多忙を極める自分との向き合い方

コラム

自分に何が起こっているのか

 昨日の日経夕刊にコメンテーターの安藤和津氏がコラムを寄稿されていました。その内容は、過去に介護・家事・仕事に追われ、鬱になり、数ヶ月前にその鬱から脱出できたというものです。その話の中で、気になった文章が「恐ろしいのは自分に何が起こっているのかさえ気づかず、目の前に山積みにされた『やらねばならぬ』」現実をやっつけて行くしかなかったことだ」という一節です。
 この「自分に何が起こっているのか」、これを知ることが健康な日々を送るために重要なことなのですが、渦中にいる人ほど、その視点は失われがちです。

忙しさは忙しさを呼ぶ

 ロードサイド店では、店内が混雑するラッシュアワーがあります。怒濤のように押し寄せる顧客、商品に関する質問、クレーム、鳴り響く電話・・・・なんでこんな時に電話が鳴るのか、と思うくらい、忙しさは一気にやってきます。
 また、ロードサイド店の経営会議や上司・部下との議論が白熱し、口角泡を飛ばして意見の応酬をすることがあります。「なんでわかってくれないのだろう」「負けたくない」このような意識から、議論はさらにヒートアップします。

3カメ映像とテロップ

 このような多忙な、もしくは、白熱した状況を、私たちは私たちの視点で認識しています。しかし、顧客もしくは議論の相手はその状況を顧客もしくは議論の相手の視点で認識しています。
 テレビなどの放送用カメラになぞらえて、自分の視点を1カメ、相手の視点を2カメ、とします。ここで重要なのは、自分でも相手でもない、当事者以外の3カメです。

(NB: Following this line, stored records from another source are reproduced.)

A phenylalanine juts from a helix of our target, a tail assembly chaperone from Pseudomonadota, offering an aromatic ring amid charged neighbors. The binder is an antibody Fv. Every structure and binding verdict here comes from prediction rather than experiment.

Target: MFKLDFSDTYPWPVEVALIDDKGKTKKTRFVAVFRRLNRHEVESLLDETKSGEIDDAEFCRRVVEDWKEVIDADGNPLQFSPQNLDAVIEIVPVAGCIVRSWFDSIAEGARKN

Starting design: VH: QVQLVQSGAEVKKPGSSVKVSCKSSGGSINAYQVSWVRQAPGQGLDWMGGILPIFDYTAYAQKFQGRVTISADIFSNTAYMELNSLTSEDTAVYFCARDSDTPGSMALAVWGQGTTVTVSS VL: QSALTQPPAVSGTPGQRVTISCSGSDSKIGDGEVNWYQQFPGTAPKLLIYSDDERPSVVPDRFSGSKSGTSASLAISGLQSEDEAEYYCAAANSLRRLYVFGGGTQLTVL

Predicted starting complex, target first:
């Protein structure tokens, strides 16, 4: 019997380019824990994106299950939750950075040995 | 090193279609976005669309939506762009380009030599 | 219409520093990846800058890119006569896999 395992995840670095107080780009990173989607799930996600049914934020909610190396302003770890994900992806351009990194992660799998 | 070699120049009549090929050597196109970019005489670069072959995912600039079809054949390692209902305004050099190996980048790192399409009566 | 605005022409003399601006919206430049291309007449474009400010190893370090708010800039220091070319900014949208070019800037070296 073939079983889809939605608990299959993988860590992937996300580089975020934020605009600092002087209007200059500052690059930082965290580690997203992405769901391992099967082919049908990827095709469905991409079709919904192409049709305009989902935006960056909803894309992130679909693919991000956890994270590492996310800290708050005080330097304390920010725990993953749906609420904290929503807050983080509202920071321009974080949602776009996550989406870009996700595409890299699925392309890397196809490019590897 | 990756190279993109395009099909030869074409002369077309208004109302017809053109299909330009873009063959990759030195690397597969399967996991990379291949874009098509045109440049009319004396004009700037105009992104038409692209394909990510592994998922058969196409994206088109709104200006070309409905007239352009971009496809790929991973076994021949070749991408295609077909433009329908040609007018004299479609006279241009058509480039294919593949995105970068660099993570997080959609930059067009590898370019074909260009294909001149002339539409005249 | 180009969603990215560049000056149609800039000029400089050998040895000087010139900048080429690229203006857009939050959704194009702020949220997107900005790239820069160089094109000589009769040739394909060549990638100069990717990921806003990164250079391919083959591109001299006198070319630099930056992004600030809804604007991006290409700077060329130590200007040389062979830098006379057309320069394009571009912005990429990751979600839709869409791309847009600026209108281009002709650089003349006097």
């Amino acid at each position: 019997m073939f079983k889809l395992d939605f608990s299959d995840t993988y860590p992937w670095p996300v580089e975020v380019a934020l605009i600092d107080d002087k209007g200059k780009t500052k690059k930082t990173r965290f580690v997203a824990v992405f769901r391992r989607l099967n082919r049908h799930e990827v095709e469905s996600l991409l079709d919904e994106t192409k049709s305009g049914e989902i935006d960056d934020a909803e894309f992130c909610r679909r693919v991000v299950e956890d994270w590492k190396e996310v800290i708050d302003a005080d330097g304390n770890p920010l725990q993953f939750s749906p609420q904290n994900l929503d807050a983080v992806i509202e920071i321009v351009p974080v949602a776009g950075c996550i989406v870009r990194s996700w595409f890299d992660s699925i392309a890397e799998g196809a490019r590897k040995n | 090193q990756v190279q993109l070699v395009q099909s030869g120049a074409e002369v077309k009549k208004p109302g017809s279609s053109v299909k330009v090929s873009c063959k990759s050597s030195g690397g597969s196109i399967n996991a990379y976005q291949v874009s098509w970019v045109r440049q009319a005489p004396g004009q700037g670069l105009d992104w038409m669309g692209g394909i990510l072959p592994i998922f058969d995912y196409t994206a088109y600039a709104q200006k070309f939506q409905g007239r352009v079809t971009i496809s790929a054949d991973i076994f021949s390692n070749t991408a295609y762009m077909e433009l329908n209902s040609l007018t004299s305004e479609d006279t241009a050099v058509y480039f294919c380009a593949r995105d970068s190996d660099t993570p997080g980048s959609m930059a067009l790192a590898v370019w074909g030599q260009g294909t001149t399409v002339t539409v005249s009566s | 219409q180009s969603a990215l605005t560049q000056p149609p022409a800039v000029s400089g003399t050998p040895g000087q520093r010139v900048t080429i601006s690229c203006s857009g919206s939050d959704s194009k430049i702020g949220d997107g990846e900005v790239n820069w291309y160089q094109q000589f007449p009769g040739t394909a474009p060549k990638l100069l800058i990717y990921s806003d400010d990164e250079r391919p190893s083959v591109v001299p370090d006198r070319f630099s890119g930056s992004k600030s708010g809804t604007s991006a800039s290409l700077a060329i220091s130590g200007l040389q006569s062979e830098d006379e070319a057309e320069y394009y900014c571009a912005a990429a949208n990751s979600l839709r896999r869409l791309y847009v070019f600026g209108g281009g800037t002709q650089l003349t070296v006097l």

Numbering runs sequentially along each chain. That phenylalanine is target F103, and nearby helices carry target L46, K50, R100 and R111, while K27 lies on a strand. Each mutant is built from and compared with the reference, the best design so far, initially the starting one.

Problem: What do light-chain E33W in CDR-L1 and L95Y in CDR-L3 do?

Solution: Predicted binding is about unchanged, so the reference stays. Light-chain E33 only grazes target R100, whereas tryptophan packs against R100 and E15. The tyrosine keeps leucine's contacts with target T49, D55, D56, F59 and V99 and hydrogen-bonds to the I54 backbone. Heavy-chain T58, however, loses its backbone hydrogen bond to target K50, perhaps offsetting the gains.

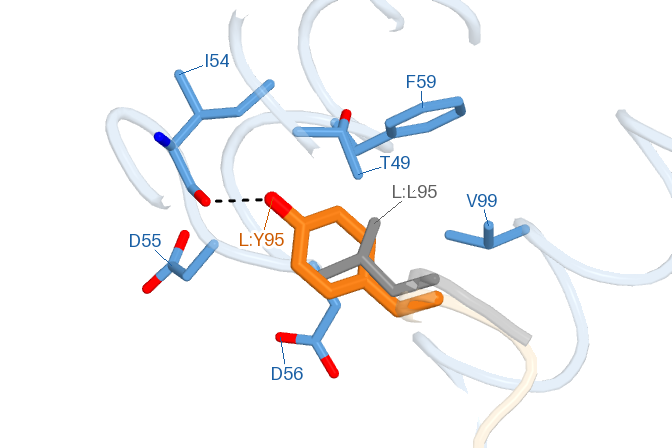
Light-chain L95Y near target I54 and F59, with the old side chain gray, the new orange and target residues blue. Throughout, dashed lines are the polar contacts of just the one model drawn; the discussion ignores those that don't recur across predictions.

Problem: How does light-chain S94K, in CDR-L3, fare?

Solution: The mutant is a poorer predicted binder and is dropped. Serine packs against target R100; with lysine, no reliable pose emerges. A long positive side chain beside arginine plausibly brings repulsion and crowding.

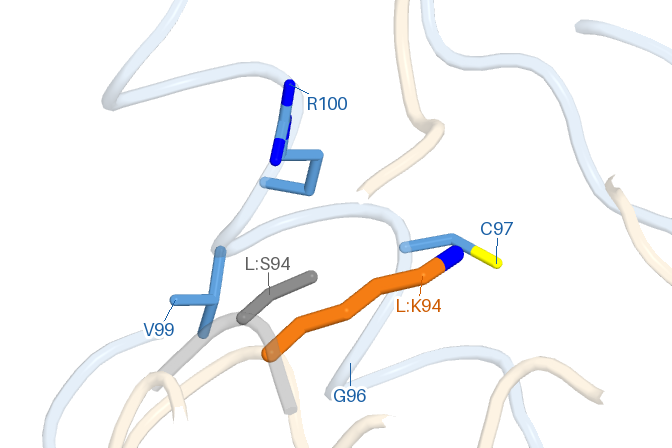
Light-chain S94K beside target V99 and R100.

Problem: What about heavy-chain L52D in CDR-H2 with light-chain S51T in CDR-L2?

 忙しさに巻き込まれた時に、「この状況を3カメで撮ったらどのような映像になるのだろう」と考えます。議論が白熱した際も同様です。そしてその映像にテロップを流します。「忙しさに翻弄される店長」「部下との議論に負けたくない上司」など様々なテロップが考えられます。

 この3カメ映像とテロップの想定を行うことは、渦中に巻き込まれていない状況を作り出し、「自分に何が起こっているのか」を客観的に探ることが可能となります。忙しいことと顧客が多いこと・仕事が多いことは別の話です。「忙しい」とは字のごとく心を失っている、すなわち自分を見失っている状態です。
 顧客が多くても仕事が多くても、議論が白熱しても、自分と向き合い、落ち着いて冷静に対処するためには、3カメ映像にテロップを流すという、渦中に心をリセットし、客観化する作業を習慣化していく必要があります。